◆ WHAT NEEDS TO BE DONE
Among the entries below, take the line with "Light-chain N29F alone" and the line with "Light-chain N29F beside", and output them and every line between them exactly, with nothing else.

Recorded data
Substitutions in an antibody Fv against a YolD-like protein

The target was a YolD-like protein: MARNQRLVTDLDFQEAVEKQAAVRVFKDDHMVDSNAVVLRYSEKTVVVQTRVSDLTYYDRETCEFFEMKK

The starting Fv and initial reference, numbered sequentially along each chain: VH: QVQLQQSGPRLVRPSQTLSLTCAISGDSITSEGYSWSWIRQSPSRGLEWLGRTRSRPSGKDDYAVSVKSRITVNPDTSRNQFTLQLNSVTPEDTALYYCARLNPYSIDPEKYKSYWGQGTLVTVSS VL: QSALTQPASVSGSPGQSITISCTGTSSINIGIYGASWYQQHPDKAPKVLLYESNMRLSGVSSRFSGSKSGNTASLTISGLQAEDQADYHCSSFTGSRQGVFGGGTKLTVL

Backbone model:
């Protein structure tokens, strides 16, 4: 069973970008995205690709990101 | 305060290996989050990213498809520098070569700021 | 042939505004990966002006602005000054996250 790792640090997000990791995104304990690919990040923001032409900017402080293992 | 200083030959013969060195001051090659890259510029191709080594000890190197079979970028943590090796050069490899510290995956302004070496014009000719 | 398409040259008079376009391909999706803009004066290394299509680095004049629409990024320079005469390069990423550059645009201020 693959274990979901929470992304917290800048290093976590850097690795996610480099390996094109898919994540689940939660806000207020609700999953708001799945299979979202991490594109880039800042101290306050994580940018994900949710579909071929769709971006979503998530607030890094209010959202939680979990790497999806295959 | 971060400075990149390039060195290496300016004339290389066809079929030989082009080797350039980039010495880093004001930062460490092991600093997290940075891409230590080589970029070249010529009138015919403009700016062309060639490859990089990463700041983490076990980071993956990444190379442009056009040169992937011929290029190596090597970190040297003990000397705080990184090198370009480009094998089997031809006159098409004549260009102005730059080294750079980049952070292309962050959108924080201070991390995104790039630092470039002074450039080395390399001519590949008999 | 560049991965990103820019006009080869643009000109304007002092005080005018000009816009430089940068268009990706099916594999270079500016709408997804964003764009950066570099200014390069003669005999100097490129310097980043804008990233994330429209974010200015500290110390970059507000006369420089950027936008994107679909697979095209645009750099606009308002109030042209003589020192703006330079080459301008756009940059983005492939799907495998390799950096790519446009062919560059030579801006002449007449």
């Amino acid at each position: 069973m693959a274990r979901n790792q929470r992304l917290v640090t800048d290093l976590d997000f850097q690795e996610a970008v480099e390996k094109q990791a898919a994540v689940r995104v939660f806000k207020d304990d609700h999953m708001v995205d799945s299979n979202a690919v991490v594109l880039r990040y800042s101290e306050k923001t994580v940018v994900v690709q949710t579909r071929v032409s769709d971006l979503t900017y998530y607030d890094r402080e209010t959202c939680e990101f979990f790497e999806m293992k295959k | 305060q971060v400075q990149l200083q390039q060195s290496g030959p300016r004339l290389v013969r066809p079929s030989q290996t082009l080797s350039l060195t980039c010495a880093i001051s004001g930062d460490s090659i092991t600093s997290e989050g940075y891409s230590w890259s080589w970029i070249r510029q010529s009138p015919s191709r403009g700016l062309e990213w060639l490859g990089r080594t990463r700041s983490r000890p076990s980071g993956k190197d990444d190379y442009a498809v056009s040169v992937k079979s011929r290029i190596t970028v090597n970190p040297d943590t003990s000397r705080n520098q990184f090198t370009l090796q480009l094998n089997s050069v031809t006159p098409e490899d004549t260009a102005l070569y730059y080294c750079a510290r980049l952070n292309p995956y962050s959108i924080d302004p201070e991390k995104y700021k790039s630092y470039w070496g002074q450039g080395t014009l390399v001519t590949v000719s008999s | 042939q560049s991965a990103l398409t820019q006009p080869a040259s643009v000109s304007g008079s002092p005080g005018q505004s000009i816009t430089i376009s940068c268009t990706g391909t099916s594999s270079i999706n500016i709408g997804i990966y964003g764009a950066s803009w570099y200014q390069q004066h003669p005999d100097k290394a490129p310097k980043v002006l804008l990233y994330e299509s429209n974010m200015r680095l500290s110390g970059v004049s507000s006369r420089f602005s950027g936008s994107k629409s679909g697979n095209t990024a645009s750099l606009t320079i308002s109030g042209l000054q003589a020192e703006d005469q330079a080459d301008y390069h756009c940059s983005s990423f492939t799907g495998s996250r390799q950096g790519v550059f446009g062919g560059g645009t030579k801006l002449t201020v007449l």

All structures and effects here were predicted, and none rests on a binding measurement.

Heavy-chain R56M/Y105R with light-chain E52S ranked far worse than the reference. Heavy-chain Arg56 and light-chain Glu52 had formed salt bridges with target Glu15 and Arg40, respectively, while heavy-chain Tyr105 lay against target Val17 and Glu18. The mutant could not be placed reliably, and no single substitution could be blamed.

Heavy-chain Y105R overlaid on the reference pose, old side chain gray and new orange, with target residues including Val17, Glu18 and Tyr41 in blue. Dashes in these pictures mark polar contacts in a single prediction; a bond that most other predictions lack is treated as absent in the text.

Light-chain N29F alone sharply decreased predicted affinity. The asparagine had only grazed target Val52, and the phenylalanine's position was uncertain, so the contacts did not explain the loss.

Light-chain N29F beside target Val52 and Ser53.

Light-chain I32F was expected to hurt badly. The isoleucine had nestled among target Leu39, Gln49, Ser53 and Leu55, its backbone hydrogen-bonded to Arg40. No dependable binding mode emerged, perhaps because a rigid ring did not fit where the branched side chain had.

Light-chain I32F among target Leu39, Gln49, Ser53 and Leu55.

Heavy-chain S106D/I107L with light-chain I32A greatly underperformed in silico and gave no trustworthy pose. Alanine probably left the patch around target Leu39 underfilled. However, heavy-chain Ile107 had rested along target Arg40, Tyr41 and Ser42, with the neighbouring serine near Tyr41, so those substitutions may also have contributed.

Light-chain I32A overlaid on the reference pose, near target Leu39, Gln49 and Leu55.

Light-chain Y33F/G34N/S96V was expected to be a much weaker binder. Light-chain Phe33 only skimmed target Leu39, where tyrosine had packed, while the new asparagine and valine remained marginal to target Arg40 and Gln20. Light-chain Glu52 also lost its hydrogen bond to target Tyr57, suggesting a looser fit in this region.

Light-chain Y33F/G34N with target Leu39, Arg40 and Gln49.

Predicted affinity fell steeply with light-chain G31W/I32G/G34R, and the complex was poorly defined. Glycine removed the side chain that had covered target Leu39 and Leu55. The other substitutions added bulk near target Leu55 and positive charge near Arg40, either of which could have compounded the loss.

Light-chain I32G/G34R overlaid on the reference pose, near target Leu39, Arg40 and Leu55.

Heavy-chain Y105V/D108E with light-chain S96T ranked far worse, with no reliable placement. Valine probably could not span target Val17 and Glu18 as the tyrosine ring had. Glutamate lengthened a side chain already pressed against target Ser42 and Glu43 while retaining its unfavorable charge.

◆ RESPONSE BELOW
Light-chain N29F alone sharply decreased predicted affinity. The asparagine had only grazed target Val52, and the phenylalanine's position was uncertain, so the contacts did not explain the loss.

Light-chain N29F beside target Val52 and Ser53.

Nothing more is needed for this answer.